The hallmark feature of atherosclerotic plaque initiation is considered to be the accumulation of low density lipoproteins (LDL) in the tunica intima. This can occur due to a "leaky" endothelial cell layer of the vessel wall in response to damage, for example at sites of shear stress. Modification of LDL, primarily oxidation (oxLDL), promotes the recruitment and infiltration of monocytes into the vessel wall, and the subsequent accumulation of cholesterol-enriched foam cells that contribute to plaque growth and necrotic core formation. Adaptive immune responses, carried out by T cells and B cells, play a crucial role in atherosclerosis progression.

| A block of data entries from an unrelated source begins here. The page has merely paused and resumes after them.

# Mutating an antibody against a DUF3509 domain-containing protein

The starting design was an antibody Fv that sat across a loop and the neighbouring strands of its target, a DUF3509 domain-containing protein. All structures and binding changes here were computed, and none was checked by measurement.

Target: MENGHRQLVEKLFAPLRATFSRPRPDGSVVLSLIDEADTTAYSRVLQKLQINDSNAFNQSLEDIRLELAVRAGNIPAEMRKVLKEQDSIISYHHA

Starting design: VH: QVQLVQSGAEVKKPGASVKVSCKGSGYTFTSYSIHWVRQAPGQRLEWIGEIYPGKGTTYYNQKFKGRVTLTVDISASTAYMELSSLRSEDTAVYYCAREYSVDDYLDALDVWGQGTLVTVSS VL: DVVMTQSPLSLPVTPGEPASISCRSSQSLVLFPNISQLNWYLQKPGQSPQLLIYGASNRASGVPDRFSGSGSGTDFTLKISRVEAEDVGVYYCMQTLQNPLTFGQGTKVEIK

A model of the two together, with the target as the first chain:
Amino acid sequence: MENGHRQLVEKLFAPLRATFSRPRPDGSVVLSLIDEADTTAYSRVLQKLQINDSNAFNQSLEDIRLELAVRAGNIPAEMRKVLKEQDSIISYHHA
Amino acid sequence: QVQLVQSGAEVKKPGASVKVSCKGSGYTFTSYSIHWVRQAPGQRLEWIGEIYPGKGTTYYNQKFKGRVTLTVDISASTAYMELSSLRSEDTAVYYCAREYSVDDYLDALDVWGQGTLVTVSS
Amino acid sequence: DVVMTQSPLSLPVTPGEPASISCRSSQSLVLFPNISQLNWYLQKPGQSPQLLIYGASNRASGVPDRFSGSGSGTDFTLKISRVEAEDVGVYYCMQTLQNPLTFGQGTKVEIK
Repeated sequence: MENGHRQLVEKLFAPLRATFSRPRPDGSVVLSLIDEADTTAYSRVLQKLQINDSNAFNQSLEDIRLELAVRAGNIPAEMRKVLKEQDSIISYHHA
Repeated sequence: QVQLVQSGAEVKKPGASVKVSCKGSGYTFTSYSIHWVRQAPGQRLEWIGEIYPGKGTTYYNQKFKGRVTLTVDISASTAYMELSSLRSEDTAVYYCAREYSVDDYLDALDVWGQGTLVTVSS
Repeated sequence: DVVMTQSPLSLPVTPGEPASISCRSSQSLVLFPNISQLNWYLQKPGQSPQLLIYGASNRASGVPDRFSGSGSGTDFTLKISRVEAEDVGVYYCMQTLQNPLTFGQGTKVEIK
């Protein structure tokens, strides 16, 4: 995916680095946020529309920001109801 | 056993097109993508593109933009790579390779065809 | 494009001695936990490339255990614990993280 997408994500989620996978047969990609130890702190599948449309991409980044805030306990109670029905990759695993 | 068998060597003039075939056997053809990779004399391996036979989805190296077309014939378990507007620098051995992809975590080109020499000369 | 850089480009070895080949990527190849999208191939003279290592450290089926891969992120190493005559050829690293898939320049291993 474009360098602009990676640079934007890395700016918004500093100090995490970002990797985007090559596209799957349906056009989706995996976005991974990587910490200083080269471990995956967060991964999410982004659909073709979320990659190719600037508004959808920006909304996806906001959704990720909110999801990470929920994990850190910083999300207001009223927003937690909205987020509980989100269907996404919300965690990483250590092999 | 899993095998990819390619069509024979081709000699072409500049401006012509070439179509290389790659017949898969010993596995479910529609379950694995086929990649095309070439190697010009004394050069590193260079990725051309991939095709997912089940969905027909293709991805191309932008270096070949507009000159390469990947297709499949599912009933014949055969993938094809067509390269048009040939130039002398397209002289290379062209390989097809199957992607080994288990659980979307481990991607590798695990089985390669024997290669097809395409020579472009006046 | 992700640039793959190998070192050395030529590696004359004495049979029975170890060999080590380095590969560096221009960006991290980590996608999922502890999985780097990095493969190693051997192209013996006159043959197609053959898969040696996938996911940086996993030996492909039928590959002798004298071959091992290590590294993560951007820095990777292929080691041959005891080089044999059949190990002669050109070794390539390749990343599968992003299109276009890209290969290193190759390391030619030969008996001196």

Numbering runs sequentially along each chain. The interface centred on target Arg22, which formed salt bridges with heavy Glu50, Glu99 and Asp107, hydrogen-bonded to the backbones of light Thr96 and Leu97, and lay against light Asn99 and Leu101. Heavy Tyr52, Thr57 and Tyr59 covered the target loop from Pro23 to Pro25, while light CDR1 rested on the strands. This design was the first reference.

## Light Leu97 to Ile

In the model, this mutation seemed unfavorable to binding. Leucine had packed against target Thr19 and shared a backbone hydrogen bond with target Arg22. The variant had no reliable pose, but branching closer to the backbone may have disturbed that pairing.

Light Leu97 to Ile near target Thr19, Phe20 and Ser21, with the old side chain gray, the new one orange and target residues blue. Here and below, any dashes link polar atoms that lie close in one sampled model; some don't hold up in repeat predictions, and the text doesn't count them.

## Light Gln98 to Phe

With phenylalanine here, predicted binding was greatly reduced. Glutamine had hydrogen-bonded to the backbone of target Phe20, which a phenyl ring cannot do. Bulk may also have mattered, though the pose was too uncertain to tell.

Distinct subsets of T cells, both effector memory T cells and regulatory T cells (Tregs), influence plaque development and stability. Notably, interferon gamma (IFNγ) secreting T helper (Th) 1 cells are the most common T cells found in atherosclerotic plaques. Th1 cells are considered pro-atherogenic, partially due to their role in stimulating macrophage polarization towards pro-inflammatory M1 effector cells. Advances in single cell technology further support the importance of adaptive immunity in atherosclerosis and revealed T-cells to be the most abundant leukocyte present in human carotid atherosclerotic plaques, outnumbering myeloid populations. Additionally, T cell receptor (TCR) sequencing has exposed plaque specific clonal expansion of CD4+ effector T cells with transcriptome profiles indicative of recent antigen-mediated T cell activation, thus suggesting an autoimmune component in atherosclerosis pathology.

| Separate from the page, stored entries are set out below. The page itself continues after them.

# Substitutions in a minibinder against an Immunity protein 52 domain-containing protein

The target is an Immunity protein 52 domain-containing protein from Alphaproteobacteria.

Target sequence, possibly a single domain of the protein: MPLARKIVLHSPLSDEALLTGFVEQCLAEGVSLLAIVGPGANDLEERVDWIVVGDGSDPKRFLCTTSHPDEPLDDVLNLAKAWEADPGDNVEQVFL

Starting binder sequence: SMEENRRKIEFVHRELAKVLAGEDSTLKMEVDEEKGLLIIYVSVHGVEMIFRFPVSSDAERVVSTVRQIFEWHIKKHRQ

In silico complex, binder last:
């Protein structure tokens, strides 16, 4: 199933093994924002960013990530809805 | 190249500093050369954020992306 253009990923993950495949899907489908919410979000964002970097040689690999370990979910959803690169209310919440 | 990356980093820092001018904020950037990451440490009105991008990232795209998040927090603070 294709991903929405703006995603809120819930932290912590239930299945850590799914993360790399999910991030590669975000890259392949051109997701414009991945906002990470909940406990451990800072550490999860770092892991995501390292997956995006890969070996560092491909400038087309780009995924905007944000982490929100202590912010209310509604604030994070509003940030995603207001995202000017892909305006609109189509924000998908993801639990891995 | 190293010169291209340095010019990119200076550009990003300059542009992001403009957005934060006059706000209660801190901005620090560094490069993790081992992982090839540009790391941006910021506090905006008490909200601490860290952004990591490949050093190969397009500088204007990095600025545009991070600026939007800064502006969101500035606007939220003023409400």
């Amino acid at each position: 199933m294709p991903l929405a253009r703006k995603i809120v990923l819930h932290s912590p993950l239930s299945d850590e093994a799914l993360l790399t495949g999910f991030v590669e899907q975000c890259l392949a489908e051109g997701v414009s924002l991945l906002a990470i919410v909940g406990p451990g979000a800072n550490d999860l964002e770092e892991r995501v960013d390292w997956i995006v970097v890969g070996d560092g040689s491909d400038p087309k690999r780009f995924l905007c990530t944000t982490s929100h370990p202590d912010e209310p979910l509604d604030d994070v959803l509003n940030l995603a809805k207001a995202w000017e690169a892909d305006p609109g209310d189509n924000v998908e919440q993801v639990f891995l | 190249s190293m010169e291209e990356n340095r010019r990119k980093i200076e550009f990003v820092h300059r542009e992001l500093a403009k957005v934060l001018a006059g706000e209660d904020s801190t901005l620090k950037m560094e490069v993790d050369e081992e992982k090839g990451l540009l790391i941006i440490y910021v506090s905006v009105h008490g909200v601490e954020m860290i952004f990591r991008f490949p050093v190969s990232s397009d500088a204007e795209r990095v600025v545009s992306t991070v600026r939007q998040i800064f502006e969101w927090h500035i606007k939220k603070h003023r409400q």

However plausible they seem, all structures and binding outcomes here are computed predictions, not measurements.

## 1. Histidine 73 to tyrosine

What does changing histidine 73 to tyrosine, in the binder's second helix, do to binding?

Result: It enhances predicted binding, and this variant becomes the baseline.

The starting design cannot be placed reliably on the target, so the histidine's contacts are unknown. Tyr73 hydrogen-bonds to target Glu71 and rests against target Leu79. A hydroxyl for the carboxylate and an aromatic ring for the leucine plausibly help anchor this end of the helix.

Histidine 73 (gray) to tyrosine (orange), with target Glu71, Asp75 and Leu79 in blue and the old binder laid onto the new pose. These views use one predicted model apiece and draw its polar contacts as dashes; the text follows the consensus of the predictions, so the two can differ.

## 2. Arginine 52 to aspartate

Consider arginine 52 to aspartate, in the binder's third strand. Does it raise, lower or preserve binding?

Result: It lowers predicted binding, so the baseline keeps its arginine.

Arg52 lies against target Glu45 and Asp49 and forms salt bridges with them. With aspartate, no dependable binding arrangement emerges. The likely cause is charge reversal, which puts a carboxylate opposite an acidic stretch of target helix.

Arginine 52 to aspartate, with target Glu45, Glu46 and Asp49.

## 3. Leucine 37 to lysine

Aging not only induces the expansion of pro-inflammatory and cytotoxic T cell subsets, but also stimulates an increase in T cells with regulatory phenotypes. An overall increase of Tregs was observed in the atherosclerotic aorta of aged LDLR knockout mice alongside a heightened expression of functional Treg markers and genes encoding for the IL-35 cytokine as compared to young mice. Similar upregulation of genes indicative of Treg activity was demonstrated in ex vivo human plaques. Moreover, Tregs show clonal expansion in the human carotid plaque. Previously, it has been reported that Treg functionality can decrease upon aging. Whether aging also impacts the immunosuppressive capacity of Tregs in the atherosclerotic environment, remains to be elucidated.